翳すと月の光にダイヤが煌めくように輝いた。
「ありがとうございます。大事に致しますわ」
「俺たちの婚約指輪は儀式用で、宝物殿に保管されているだろ? それで、ギルドで作ってみたんだ。『プラゼール』と唱えたら、どんなに離れていてもパートナーを呼ぶことができるんだ」
「呼ぶことが? 一瞬でと言うことでしょうか?」
「ああ。冒険者に伝わるマジックアイテムなんだ。どちらかが寝ていたり、指輪を外していたら呼べないから、外さないようにな。
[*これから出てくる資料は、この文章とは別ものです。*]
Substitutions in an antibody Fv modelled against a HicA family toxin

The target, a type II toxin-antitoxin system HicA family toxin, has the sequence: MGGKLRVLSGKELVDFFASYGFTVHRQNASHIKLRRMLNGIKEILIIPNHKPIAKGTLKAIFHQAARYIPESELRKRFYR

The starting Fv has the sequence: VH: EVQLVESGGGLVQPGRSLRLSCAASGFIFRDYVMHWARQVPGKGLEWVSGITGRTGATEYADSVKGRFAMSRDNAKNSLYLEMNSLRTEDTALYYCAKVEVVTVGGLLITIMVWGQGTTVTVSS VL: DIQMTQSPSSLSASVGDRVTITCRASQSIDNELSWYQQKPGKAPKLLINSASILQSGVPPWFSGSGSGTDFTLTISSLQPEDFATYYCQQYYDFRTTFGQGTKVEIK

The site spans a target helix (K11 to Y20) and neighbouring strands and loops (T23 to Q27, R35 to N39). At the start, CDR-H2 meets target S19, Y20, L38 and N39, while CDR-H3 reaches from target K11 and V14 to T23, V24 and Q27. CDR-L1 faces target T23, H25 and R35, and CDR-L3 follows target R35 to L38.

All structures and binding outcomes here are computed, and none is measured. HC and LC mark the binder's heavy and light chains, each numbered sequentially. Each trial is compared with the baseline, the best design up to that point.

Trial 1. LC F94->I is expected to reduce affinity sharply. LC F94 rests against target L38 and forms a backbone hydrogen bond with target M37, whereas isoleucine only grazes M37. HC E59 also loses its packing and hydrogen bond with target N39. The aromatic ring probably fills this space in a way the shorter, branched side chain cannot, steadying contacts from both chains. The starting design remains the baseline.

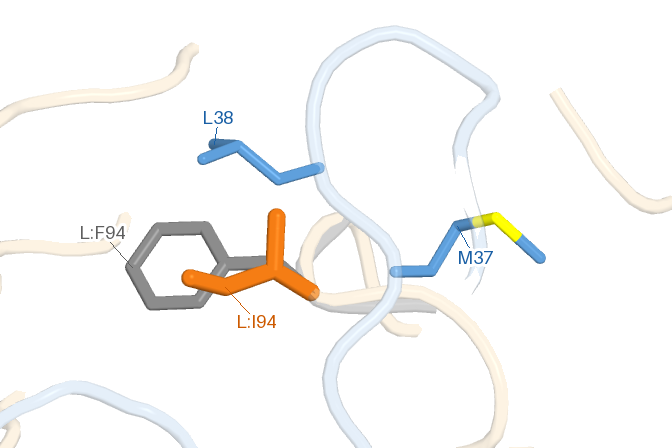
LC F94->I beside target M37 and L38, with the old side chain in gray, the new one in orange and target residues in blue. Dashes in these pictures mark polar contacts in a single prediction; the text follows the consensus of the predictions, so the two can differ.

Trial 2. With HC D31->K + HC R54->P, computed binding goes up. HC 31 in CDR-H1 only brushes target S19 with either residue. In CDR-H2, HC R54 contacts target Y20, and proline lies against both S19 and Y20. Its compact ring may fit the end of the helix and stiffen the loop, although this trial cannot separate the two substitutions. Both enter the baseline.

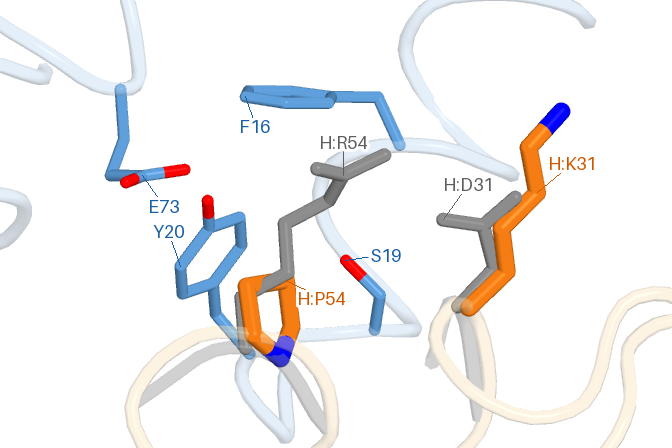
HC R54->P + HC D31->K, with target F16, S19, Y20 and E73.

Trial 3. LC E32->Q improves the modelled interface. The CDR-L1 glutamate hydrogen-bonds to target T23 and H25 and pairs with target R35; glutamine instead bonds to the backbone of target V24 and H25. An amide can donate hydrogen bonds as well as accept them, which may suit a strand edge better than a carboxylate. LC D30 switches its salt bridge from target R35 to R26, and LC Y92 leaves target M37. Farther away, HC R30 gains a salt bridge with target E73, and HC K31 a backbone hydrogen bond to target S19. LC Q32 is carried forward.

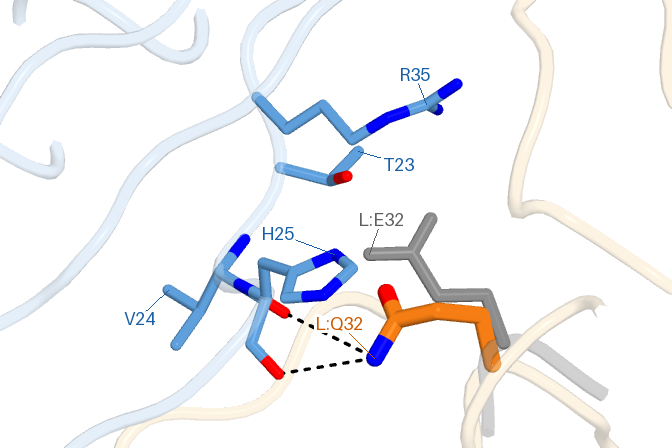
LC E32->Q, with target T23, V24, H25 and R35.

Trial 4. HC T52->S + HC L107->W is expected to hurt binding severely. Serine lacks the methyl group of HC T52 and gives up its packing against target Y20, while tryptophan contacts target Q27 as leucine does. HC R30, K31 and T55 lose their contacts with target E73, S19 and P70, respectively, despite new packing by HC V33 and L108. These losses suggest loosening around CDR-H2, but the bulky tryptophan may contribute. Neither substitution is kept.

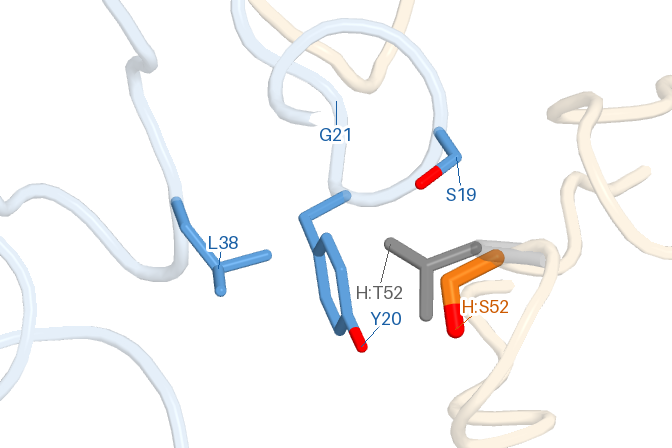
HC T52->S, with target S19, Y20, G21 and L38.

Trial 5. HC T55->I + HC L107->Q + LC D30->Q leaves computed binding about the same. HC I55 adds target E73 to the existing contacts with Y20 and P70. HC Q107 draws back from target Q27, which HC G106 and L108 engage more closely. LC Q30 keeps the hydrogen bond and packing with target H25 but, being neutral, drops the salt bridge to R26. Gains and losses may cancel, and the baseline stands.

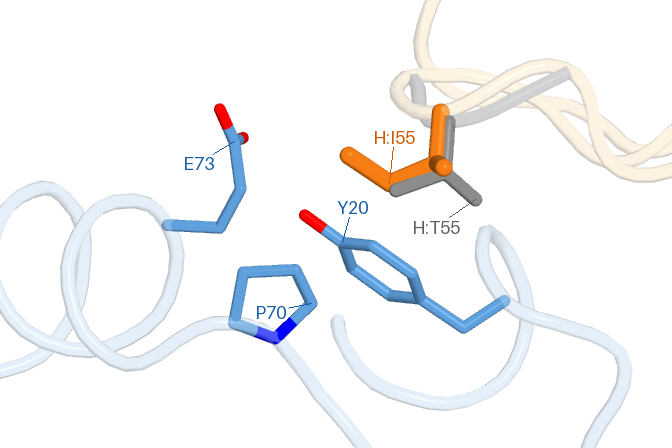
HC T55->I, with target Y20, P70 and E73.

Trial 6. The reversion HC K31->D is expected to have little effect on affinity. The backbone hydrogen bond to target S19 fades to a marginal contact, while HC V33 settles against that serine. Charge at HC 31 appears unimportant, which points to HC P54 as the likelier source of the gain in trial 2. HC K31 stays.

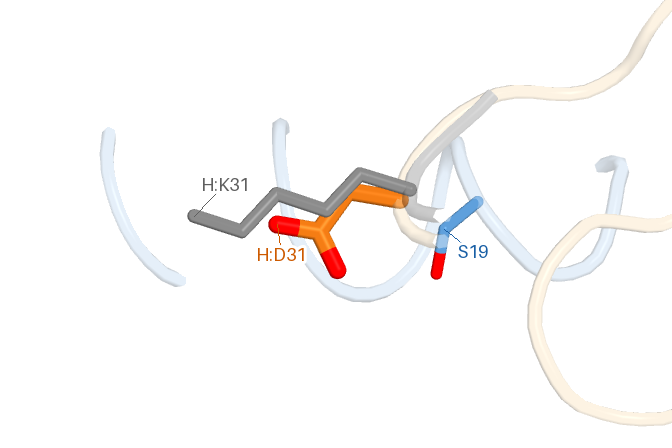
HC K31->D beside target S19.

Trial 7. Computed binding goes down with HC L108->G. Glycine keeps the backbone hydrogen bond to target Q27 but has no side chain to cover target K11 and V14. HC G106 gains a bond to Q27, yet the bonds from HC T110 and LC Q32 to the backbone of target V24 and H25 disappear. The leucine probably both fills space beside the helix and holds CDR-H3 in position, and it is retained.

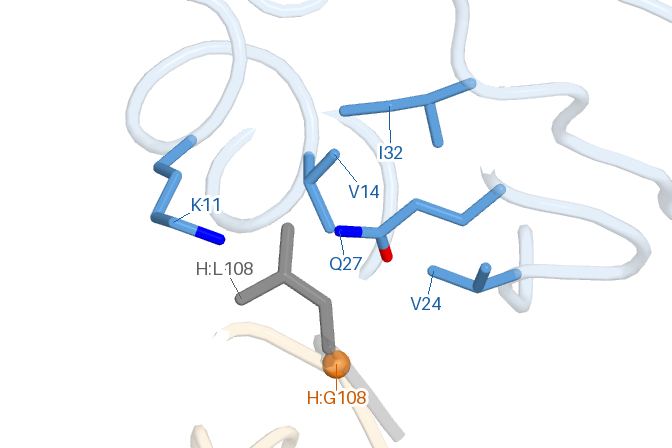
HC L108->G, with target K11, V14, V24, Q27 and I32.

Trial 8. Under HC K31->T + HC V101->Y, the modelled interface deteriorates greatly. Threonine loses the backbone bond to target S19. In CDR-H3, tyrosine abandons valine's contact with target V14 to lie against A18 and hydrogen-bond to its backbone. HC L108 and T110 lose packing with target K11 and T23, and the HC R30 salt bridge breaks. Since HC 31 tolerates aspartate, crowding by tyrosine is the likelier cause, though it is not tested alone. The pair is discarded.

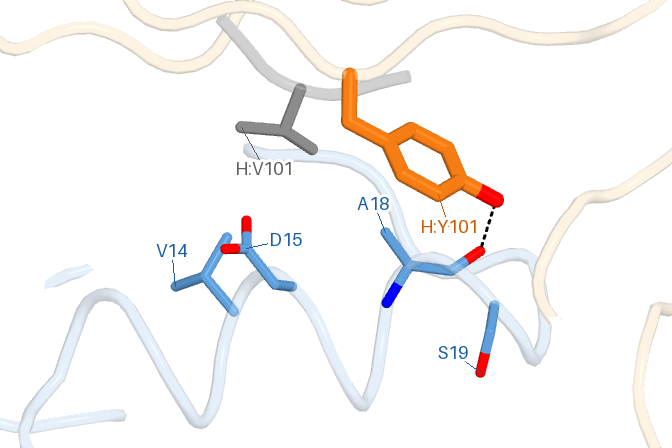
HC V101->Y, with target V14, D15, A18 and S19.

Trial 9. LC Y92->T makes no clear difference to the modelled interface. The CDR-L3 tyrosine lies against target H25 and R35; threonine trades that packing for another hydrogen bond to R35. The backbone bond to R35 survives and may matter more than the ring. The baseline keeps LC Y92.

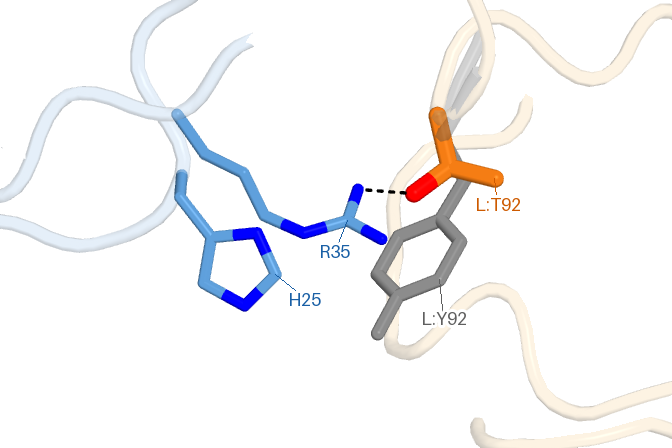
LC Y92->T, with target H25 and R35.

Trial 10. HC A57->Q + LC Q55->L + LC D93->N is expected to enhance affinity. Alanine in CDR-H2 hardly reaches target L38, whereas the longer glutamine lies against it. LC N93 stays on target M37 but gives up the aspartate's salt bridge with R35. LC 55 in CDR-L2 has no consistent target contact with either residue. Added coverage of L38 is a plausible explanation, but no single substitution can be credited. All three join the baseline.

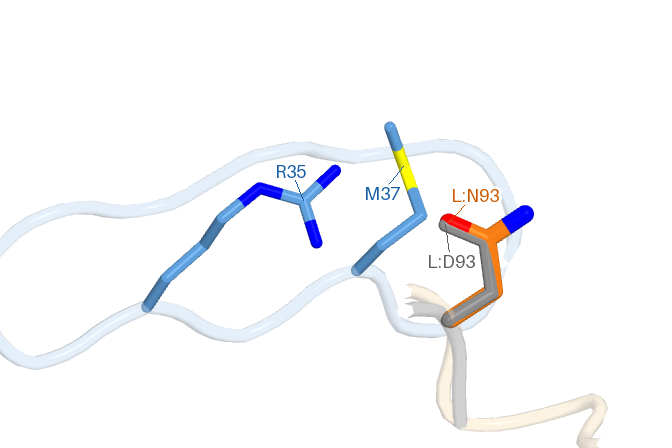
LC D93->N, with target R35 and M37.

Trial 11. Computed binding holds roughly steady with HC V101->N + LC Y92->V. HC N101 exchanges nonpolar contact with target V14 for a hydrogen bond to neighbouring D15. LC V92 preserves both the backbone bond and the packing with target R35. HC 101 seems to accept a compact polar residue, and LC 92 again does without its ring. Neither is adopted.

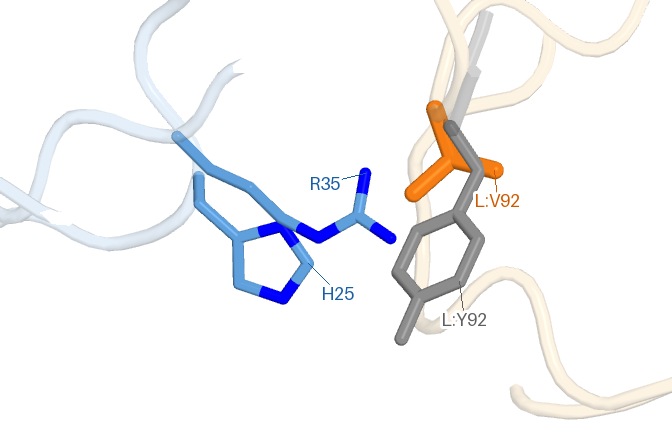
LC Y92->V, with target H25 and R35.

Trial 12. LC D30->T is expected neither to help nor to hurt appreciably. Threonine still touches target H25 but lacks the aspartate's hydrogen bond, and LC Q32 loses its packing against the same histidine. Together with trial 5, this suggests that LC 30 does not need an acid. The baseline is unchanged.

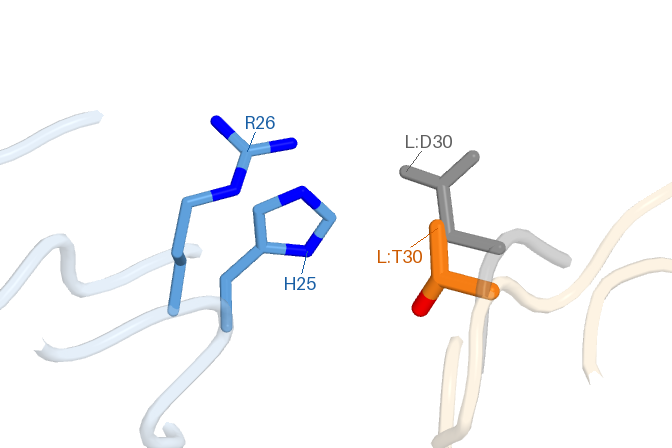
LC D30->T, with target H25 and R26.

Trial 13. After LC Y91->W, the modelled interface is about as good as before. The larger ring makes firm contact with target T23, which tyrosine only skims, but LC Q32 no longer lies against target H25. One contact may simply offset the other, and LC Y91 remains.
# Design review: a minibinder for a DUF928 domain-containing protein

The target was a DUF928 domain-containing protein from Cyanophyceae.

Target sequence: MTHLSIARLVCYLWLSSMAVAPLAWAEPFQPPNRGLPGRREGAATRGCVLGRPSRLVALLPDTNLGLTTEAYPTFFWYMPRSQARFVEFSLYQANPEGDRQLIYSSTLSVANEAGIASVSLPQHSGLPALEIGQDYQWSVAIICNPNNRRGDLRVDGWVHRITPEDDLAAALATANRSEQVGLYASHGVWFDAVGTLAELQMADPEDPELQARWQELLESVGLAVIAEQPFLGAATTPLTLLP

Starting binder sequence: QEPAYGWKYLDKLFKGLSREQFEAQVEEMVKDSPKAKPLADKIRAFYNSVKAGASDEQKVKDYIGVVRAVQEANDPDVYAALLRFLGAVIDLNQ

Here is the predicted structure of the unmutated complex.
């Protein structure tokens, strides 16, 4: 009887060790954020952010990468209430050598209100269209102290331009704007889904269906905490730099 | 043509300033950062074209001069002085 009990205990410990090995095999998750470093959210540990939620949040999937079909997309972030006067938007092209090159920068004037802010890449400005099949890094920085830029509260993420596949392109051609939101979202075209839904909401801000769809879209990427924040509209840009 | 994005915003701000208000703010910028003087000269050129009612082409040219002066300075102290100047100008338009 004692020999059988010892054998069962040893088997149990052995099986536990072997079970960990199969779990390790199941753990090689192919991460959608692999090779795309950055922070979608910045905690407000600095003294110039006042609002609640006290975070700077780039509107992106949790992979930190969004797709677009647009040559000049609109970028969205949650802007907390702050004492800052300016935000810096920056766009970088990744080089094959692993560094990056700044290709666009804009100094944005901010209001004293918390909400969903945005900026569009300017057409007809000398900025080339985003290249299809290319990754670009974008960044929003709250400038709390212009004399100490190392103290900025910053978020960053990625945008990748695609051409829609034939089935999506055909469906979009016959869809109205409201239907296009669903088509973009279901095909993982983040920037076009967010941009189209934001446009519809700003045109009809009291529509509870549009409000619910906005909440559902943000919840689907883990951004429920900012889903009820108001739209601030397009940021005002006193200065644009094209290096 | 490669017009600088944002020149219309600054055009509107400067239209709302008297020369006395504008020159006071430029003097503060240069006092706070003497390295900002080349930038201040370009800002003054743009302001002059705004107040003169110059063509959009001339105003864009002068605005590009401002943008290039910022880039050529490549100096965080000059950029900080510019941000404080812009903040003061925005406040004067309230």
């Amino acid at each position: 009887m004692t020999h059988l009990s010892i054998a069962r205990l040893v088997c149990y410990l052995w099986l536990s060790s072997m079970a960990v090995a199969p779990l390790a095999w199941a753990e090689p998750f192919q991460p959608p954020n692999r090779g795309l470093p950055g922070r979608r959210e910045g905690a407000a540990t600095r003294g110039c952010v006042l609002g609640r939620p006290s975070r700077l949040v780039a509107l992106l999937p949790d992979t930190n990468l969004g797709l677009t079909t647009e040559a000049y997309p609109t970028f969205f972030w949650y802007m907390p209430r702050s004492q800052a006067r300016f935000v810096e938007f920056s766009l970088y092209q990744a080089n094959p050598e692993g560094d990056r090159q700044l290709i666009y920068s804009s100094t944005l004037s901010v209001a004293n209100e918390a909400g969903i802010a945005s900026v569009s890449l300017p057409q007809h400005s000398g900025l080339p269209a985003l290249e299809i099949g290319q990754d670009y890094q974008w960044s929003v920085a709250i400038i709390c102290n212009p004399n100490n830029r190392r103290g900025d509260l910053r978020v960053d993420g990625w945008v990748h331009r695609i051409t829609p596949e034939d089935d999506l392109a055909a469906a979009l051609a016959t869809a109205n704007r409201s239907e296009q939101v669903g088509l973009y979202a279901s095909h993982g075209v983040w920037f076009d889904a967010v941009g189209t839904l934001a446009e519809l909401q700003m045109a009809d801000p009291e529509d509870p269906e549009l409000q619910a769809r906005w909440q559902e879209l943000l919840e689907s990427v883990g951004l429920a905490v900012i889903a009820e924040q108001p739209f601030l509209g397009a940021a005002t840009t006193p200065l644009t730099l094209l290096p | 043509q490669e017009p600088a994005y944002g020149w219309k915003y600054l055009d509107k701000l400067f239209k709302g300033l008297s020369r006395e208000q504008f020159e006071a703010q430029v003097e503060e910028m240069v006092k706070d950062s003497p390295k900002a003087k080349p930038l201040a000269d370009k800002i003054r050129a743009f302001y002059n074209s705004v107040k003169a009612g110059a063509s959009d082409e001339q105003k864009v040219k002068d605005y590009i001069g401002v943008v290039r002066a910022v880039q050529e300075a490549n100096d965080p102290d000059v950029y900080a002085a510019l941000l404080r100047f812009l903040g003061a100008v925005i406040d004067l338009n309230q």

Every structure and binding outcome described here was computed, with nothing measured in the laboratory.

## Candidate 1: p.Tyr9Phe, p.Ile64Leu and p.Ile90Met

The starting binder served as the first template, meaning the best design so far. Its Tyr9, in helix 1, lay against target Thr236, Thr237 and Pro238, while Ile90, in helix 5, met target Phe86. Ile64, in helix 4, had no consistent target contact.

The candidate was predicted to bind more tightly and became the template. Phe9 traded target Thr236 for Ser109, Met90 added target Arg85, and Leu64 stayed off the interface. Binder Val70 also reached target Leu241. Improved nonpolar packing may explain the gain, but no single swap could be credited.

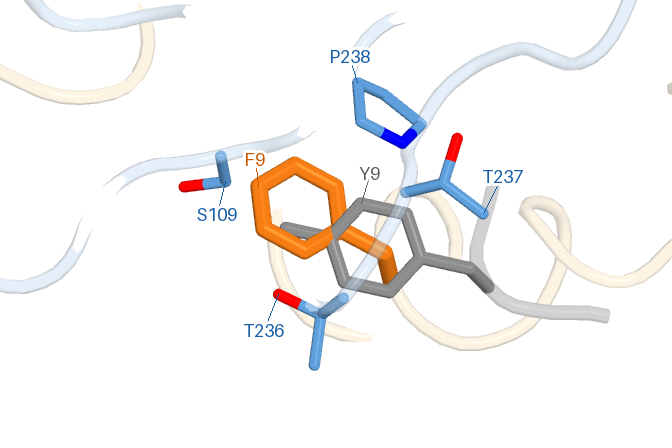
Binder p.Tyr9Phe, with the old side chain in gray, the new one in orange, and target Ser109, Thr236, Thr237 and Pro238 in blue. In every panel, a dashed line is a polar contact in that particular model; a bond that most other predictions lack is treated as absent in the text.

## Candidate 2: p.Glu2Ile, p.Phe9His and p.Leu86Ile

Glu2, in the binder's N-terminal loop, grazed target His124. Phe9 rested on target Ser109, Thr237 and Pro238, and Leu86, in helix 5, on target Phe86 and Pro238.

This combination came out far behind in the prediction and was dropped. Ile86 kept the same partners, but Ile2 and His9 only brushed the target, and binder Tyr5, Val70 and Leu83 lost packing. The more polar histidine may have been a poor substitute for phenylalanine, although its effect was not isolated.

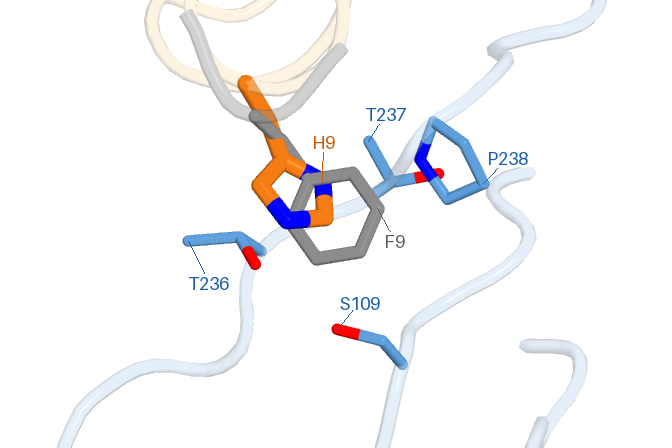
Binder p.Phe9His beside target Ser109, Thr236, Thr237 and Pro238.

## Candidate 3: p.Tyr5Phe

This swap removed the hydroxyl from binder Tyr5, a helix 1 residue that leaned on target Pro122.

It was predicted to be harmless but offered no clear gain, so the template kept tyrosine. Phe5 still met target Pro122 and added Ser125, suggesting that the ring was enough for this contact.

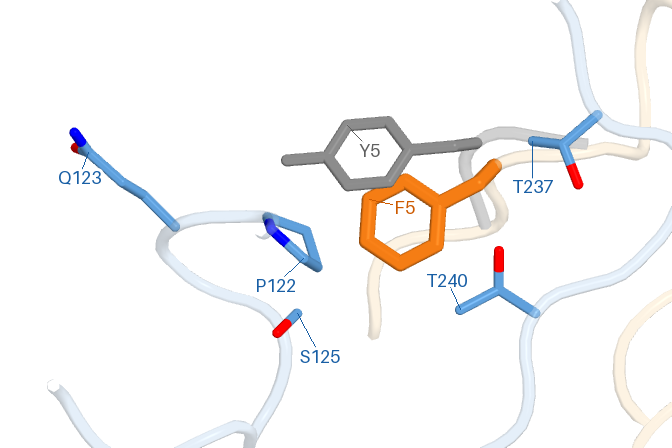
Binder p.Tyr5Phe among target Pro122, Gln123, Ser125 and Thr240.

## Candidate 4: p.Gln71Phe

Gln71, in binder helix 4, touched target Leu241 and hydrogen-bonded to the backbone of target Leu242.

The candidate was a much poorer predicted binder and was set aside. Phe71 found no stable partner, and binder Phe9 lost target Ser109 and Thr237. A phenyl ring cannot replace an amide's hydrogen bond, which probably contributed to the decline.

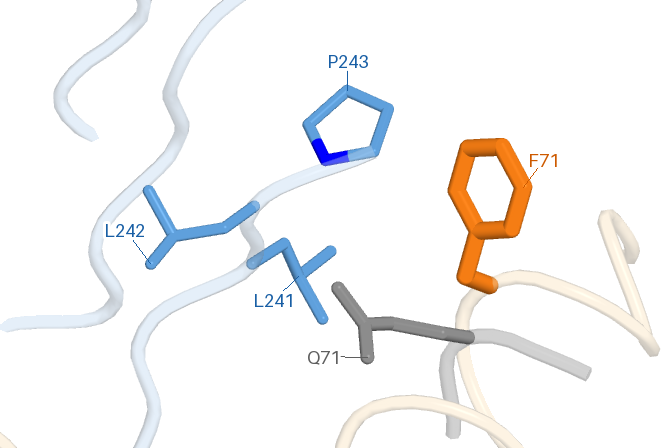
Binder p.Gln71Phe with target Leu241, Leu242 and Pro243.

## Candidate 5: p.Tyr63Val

」
「わかりました」
「何かあったら、すぐに呼べよ」
「ええ」
「何もなくても呼んでいいから」
「はい」
「……本当にできるか試してみよう」
ふふ。
早く試してみたかったのね。
アレフ様は隣のバルコニーに飛び移る。
ココ、5階なんですけれど……。
隣のバルコニーの中央まで行くと、アレフ様は私を見る。
「リリー、『プラゼール』って唱えてみて」
私は頷くと、次の瞬間には隣のバルコニーにいたアレフ様の隣にいた。
「え? どうして?」
「悪い。今、俺が言ったので発動したみたいだ」
「ふふ。予想していなかったので驚きましたわ」
「悪いな。ワープして大丈夫?」
「ええ。私が移動したのではなく、私の周りが移動したように感じましたわ。オーブでのワープとは違うようですね」
「そうか。発動するのはわかったけど、間違って言わないようにしないとな」
そう言って私を抱きかかえると、隣のバルコニーへ飛び移る。
だから、ココ、5階なんですってば!
1話の文字数や、文体の書き方を考え直していると、段々執筆スピードが遅くなってしまいました。
最初から書き直そうか、悩んでいます。
そうすると、サブタイトルを沢山考えないといけなくなるから大変かも。
と、思ったり。
100話を目処に、途中で書き直すか、このまま続けるか決めようと思っています。
気付けば90話になりました。
お読みくださる皆様、いつもありがとうございます。